What is your biggest musical achievement?:
For my senior recital, I arranged all the music and composed two original songs. Also, I’ve played in several local bands performing all original music.

Favorite thing about teaching?:
Helping students wrap their brains around certain musical concepts is very rewarding.

What is a piece of advice you would like to share with anyone learning music?:
How to approach practicing in order get the most out of  it. Also, you’re never too old to learn how to play an instrument.

Personal music projects: i.e. bands, groups, shows, recording, etc. (if any):
I have a souncloud page with original music called “Fightkid”. Outside of the occasional Jazz gig I play guitar in “LOUDS”, an original rock band based out of philadelphia.

Drum Teachers at Philly Music Lessons

Meet one of our Tried-and True Drum Teachers, Tom Cullen

Tom Cullen - Drum Lessons in Philadelphia

Tom Cullen – Drum Lessons in Philadelphia

We have two drum teachers at Philly Music Lessons. Both Temple grads of the Boyer College of Music, these guys are experienced performers and teachers. Tom Cullen and Alex Maio have been with us since the beginning – since before we started interviewing teachers about their own experience and interests! Thus, we have some fresh new thoughts from them. Here is Tom Cullen’s interview:

What are your personal goals as a musician?:
My main goal as a musician is to be able to express myself without limitations. I’m on an endless path to be able to channel all the musical ideas in my head through my instrument. My other goal is to make others feel what I am feeling. I want my music to effect people emotionally and hopefully even make them want to move and dance.

Do you have a memory of a time when a musical concept or technique really clicked?  Something you’ll remember forever?:
I remember when the Moeller Technique finally clicked for me. I was studying the technique for months with no real sign of it improving my playing. Until one night all the hard practice paid off. It happened on a gig. I placed my hands over the tom-tom drum to play a fill and the idea came out effortlessly. After that night playing fast and playing fluidly was never an issue. But I learned the biggest lesson of all that night. Consistent hard work really does pay off. It can be hard to see the path at first but with the support of a good teacher, it can be a fun a very rewarding journey.
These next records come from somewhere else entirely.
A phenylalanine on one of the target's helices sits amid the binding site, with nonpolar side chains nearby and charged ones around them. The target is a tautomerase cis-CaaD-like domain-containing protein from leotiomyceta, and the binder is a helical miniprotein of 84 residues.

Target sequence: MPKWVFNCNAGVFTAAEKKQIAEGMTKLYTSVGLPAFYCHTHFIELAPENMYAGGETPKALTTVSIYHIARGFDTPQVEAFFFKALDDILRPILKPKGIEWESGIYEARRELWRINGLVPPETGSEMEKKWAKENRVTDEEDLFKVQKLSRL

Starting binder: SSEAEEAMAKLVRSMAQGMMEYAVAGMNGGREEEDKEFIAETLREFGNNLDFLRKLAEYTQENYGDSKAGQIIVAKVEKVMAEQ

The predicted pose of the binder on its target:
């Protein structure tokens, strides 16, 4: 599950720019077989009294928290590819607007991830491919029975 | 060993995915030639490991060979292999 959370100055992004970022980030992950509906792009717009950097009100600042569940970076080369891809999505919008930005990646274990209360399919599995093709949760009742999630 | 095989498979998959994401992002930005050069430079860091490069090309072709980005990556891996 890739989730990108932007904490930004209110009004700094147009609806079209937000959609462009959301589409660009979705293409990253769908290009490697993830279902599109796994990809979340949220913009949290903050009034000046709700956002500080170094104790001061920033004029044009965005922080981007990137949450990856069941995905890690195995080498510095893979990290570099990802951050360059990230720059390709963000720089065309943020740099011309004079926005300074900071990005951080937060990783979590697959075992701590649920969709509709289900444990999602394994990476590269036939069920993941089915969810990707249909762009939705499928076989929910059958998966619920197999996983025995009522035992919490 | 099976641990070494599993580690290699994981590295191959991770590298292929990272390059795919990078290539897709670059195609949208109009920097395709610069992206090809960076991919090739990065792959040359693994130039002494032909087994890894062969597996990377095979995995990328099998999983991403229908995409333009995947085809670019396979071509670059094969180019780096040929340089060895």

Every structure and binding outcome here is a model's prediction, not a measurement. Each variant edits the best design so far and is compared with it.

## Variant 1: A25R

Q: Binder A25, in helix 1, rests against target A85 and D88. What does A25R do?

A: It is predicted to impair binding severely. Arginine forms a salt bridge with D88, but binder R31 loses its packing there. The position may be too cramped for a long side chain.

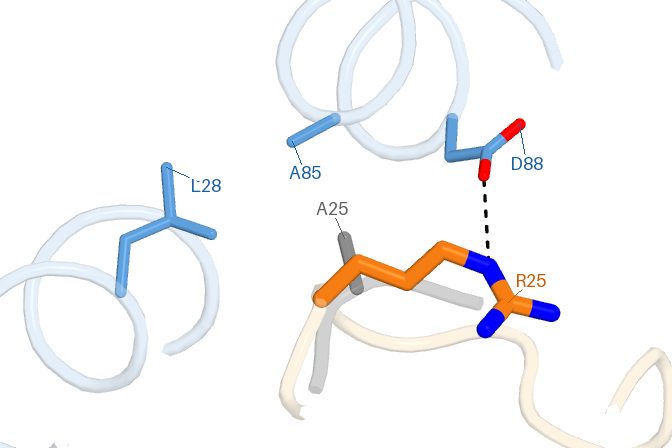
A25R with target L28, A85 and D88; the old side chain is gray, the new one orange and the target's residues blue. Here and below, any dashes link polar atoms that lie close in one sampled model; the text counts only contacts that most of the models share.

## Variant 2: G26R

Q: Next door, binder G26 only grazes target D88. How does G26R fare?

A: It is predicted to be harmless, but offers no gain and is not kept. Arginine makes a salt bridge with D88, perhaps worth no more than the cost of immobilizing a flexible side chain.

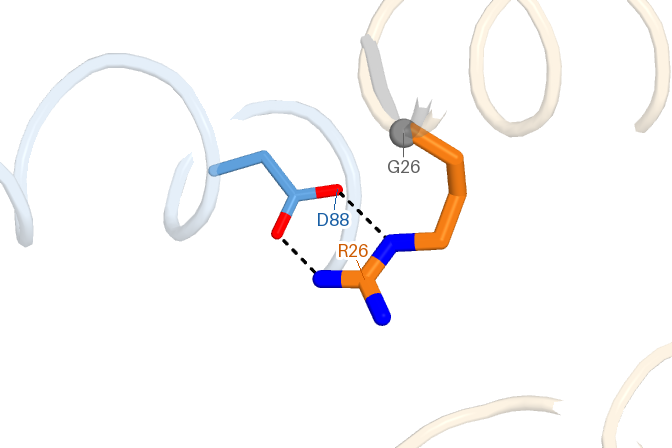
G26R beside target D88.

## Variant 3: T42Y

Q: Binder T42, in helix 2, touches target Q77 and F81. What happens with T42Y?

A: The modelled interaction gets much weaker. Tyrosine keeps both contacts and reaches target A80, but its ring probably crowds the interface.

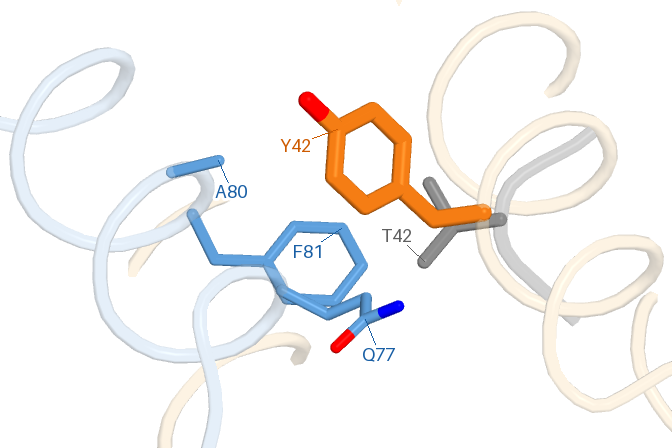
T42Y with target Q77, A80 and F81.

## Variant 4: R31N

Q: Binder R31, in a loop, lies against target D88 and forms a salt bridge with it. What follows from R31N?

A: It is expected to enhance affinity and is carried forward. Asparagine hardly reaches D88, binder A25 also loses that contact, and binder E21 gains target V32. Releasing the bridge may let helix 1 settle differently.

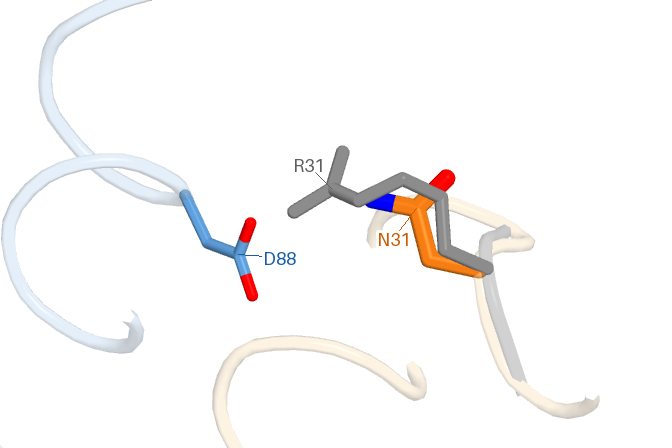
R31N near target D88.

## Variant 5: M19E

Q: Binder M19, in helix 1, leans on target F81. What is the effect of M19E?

What is your favorite piece of advice from one of your past (or current) teachers?:
Several teachers have told me to ‘never stop learning’.

What was your most challenging moment learning an instrument?:
The most challenging moments I’ve ever had learning an instrument were when I tried to teach myself. When studying with a teacher, there were always challenging moments. Trying to teach myself – there is no comparison.
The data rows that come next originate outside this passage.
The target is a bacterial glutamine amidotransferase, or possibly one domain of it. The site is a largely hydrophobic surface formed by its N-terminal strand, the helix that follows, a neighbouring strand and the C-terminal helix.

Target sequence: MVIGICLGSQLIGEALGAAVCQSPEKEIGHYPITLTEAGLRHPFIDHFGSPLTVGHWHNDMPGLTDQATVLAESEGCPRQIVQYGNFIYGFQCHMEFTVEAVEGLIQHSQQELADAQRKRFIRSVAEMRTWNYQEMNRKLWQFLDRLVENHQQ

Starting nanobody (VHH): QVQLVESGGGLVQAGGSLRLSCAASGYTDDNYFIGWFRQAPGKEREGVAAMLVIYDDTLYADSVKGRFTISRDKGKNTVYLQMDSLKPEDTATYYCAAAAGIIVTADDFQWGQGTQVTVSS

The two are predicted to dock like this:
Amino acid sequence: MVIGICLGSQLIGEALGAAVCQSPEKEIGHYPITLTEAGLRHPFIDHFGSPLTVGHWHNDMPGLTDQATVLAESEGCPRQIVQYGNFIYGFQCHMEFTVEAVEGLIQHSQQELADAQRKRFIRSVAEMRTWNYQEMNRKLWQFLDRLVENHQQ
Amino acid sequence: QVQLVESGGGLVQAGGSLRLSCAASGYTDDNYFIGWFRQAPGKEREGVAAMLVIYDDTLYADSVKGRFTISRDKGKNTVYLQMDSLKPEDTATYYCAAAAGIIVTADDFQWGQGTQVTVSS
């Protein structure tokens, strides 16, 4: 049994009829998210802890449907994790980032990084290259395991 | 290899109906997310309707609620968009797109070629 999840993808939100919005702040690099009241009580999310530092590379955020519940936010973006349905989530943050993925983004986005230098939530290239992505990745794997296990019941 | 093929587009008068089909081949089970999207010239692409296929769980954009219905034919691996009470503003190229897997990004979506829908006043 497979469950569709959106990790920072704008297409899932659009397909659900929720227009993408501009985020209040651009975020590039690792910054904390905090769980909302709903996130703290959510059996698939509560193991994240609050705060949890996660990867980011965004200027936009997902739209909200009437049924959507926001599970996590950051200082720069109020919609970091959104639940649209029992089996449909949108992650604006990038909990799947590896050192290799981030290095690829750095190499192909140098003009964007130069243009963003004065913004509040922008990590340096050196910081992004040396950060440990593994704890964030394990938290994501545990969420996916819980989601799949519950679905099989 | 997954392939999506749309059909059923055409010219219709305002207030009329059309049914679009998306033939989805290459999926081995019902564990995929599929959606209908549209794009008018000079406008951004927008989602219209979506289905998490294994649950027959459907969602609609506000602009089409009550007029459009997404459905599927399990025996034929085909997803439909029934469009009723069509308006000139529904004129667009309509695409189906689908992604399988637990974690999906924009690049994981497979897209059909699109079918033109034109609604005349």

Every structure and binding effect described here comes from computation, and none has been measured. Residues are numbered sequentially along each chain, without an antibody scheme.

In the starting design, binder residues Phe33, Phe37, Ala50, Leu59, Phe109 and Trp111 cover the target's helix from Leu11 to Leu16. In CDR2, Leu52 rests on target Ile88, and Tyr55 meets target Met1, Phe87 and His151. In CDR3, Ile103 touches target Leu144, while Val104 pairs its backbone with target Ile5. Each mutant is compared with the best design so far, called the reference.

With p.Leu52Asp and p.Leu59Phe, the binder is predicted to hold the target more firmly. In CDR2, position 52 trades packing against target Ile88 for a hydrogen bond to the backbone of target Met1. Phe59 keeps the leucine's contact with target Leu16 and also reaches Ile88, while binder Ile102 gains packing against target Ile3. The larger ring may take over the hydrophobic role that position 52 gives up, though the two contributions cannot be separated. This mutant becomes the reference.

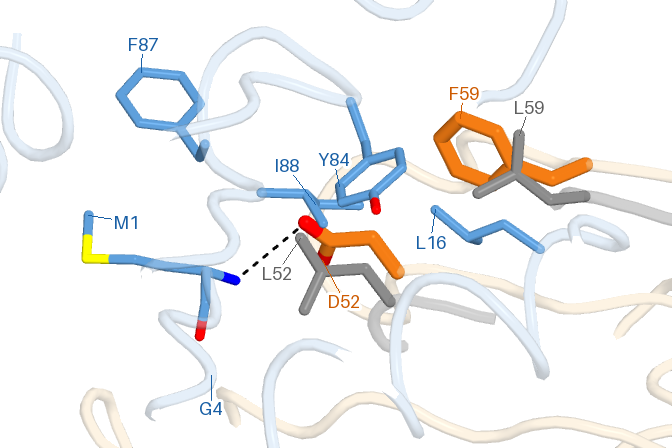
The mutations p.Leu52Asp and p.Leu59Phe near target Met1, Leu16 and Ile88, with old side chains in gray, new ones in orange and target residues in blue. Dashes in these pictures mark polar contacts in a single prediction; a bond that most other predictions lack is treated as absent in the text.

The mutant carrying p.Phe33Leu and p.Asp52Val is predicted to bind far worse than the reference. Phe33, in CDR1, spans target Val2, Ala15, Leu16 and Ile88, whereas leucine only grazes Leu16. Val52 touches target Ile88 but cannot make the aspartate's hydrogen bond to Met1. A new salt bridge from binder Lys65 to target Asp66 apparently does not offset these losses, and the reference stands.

What is your biggest musical achievement?:
I guess that would be when my band iNFiNiEN was ranked the ‘Top 5 Live Bands of 2013’ by The Buffalo News. The reason it was a big deal is because the other 4 bands were really famous. Such as The Flaming Lips and Jane’s Addiction. So to be held in the same regard as those bands was a big honor.

Favorite thing about teaching?:
My favorite thing about teaching is when a student works hard and meets their goals. It’s a very rewarding feeling being able to share my joy of drumming with someone else and have them benefit from the knowledge I’ve acquired.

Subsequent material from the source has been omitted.